══ Given records ══

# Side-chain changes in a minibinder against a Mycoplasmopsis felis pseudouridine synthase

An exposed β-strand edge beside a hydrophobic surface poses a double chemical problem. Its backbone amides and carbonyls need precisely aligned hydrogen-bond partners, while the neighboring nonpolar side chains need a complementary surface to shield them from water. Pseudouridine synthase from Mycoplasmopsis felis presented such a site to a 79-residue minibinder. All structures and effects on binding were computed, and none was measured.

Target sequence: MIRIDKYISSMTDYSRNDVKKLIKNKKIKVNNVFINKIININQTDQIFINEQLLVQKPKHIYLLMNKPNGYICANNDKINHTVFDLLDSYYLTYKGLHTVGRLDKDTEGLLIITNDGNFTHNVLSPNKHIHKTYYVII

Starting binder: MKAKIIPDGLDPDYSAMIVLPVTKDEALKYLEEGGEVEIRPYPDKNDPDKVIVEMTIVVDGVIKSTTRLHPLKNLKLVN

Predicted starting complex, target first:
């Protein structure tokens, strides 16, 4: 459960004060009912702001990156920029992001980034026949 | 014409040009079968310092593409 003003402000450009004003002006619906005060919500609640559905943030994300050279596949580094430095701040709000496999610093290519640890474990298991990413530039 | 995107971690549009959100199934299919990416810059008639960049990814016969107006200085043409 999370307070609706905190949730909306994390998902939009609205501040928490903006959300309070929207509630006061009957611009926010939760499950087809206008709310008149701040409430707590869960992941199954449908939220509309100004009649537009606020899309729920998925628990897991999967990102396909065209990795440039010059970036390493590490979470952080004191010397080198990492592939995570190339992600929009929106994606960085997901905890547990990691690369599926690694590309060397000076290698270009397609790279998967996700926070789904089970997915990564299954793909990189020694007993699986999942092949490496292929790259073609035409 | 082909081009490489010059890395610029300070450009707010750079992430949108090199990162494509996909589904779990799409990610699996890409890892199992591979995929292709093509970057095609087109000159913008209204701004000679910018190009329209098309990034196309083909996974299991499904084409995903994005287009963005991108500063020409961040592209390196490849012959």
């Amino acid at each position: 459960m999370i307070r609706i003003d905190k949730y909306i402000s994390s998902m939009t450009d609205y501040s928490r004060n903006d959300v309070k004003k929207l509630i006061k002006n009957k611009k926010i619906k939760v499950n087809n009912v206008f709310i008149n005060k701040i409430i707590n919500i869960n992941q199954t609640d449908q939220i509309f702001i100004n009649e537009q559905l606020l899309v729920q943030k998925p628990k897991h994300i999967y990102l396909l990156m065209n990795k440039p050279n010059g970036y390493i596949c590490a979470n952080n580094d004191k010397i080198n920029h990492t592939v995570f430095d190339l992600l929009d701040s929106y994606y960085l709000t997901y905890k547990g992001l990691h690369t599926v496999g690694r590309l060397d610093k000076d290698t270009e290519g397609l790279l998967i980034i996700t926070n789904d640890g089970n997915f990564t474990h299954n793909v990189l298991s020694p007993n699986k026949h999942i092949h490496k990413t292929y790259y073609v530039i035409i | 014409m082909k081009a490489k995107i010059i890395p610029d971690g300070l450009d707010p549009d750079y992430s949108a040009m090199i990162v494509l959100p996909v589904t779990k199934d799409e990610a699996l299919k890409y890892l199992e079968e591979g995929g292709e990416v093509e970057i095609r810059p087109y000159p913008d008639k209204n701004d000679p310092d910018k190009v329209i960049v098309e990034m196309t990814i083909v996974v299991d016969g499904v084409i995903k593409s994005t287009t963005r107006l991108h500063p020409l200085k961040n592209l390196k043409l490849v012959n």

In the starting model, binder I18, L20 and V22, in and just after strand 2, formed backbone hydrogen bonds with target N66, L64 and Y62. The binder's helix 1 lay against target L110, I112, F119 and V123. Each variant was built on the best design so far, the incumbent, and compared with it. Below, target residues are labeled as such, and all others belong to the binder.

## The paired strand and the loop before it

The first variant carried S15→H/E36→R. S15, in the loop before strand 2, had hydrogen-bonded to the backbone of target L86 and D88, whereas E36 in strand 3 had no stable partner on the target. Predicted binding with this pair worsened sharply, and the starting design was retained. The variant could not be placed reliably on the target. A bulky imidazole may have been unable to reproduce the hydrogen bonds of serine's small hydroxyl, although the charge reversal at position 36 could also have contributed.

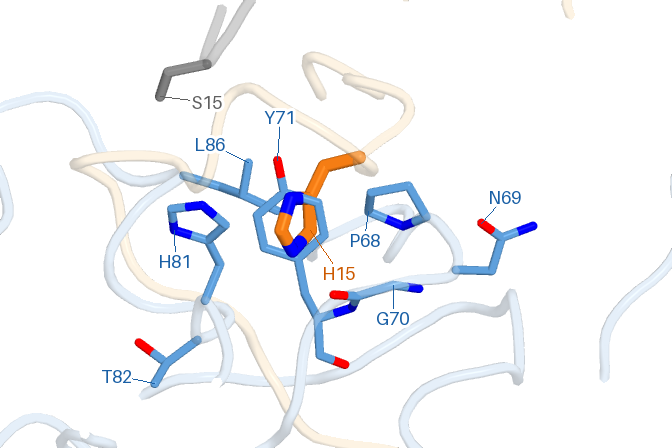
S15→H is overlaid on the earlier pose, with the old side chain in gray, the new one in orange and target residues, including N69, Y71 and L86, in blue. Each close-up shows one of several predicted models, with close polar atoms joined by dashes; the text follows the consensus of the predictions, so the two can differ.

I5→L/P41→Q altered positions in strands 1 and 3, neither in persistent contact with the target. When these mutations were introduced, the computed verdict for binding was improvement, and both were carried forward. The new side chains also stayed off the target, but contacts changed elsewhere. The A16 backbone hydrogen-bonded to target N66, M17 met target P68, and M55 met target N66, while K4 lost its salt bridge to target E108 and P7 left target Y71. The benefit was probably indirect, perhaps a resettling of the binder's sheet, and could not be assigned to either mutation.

═══

Each entry above has to be set down again verbatim, except for its pictures.

# Side-chain changes in a minibinder against a Mycoplasmopsis felis pseudouridine synthase

An exposed β-strand edge beside a hydrophobic surface poses a double chemical problem. Its backbone amides and carbonyls need precisely aligned hydrogen-bond partners, while the neighboring nonpolar side chains need a complementary surface to shield them from water. Pseudouridine synthase from Mycoplasmopsis felis presented such a site to a 79-residue minibinder. All structures and effects on binding were computed, and none was measured.

Target sequence: MIRIDKYISSMTDYSRNDVKKLIKNKKIKVNNVFINKIININQTDQIFINEQLLVQKPKHIYLLMNKPNGYICANNDKINHTVFDLLDSYYLTYKGLHTVGRLDKDTEGLLIITNDGNFTHNVLSPNKHIHKTYYVII

Starting binder: MKAKIIPDGLDPDYSAMIVLPVTKDEALKYLEEGGEVEIRPYPDKNDPDKVIVEMTIVVDGVIKSTTRLHPLKNLKLVN

Predicted starting complex, target first:
């Protein structure tokens, strides 16, 4: 459960004060009912702001990156920029992001980034026949 | 014409040009079968310092593409 003003402000450009004003002006619906005060919500609640559905943030994300050279596949580094430095701040709000496999610093290519640890474990298991990413530039 | 995107971690549009959100199934299919990416810059008639960049990814016969107006200085043409 999370307070609706905190949730909306994390998902939009609205501040928490903006959300309070929207509630006061009957611009926010939760499950087809206008709310008149701040409430707590869960992941199954449908939220509309100004009649537009606020899309729920998925628990897991999967990102396909065209990795440039010059970036390493590490979470952080004191010397080198990492592939995570190339992600929009929106994606960085997901905890547990990691690369599926690694590309060397000076290698270009397609790279998967996700926070789904089970997915990564299954793909990189020694007993699986999942092949490496292929790259073609035409 | 082909081009490489010059890395610029300070450009707010750079992430949108090199990162494509996909589904779990799409990610699996890409890892199992591979995929292709093509970057095609087109000159913008209204701004000679910018190009329209098309990034196309083909996974299991499904084409995903994005287009963005991108500063020409961040592209390196490849012959």
């Amino acid at each position: 459960m999370i307070r609706i003003d905190k949730y909306i402000s994390s998902m939009t450009d609205y501040s928490r004060n903006d959300v309070k004003k929207l509630i006061k002006n009957k611009k926010i619906k939760v499950n087809n009912v206008f709310i008149n005060k701040i409430i707590n919500i869960n992941q199954t609640d449908q939220i509309f702001i100004n009649e537009q559905l606020l899309v729920q943030k998925p628990k897991h994300i999967y990102l396909l990156m065209n990795k440039p050279n010059g970036y390493i596949c590490a979470n952080n580094d004191k010397i080198n920029h990492t592939v995570f430095d190339l992600l929009d701040s929106y994606y960085l709000t997901y905890k547990g992001l990691h690369t599926v496999g690694r590309l060397d610093k000076d290698t270009e290519g397609l790279l998967i980034i996700t926070n789904d640890g089970n997915f990564t474990h299954n793909v990189l298991s020694p007993n699986k026949h999942i092949h490496k990413t292929y790259y073609v530039i035409i | 014409m082909k081009a490489k995107i010059i890395p610029d971690g300070l450009d707010p549009d750079y992430s949108a040009m090199i990162v494509l959100p996909v589904t779990k199934d799409e990610a699996l299919k890409y890892l199992e079968e591979g995929g292709e990416v093509e970057i095609r810059p087109y000159p913008d008639k209204n701004d000679p310092d910018k190009v329209i960049v098309e990034m196309t990814i083909v996974v299991d016969g499904v084409i995903k593409s994005t287009t963005r107006l991108h500063p020409l200085k961040n592209l390196k043409l490849v012959n």

In the starting model, binder I18, L20 and V22, in and just after strand 2, formed backbone hydrogen bonds with target N66, L64 and Y62. The binder's helix 1 lay against target L110, I112, F119 and V123. Each variant was built on the best design so far, the incumbent, and compared with it. Below, target residues are labeled as such, and all others belong to the binder.

## The paired strand and the loop before it

The first variant carried S15→H/E36→R. S15, in the loop before strand 2, had hydrogen-bonded to the backbone of target L86 and D88, whereas E36 in strand 3 had no stable partner on the target. Predicted binding with this pair worsened sharply, and the starting design was retained. The variant could not be placed reliably on the target. A bulky imidazole may have been unable to reproduce the hydrogen bonds of serine's small hydroxyl, although the charge reversal at position 36 could also have contributed.

S15→H is overlaid on the earlier pose, with the old side chain in gray, the new one in orange and target residues, including N69, Y71 and L86, in blue. Each close-up shows one of several predicted models, with close polar atoms joined by dashes; the text follows the consensus of the predictions, so the two can differ.

I5→L/P41→Q altered positions in strands 1 and 3, neither in persistent contact with the target. When these mutations were introduced, the computed verdict for binding was improvement, and both were carried forward. The new side chains also stayed off the target, but contacts changed elsewhere. The A16 backbone hydrogen-bonded to target N66, M17 met target P68, and M55 met target N66, while K4 lost its salt bridge to target E108 and P7 left target Y71. The benefit was probably indirect, perhaps a resettling of the binder's sheet, and could not be assigned to either mutation.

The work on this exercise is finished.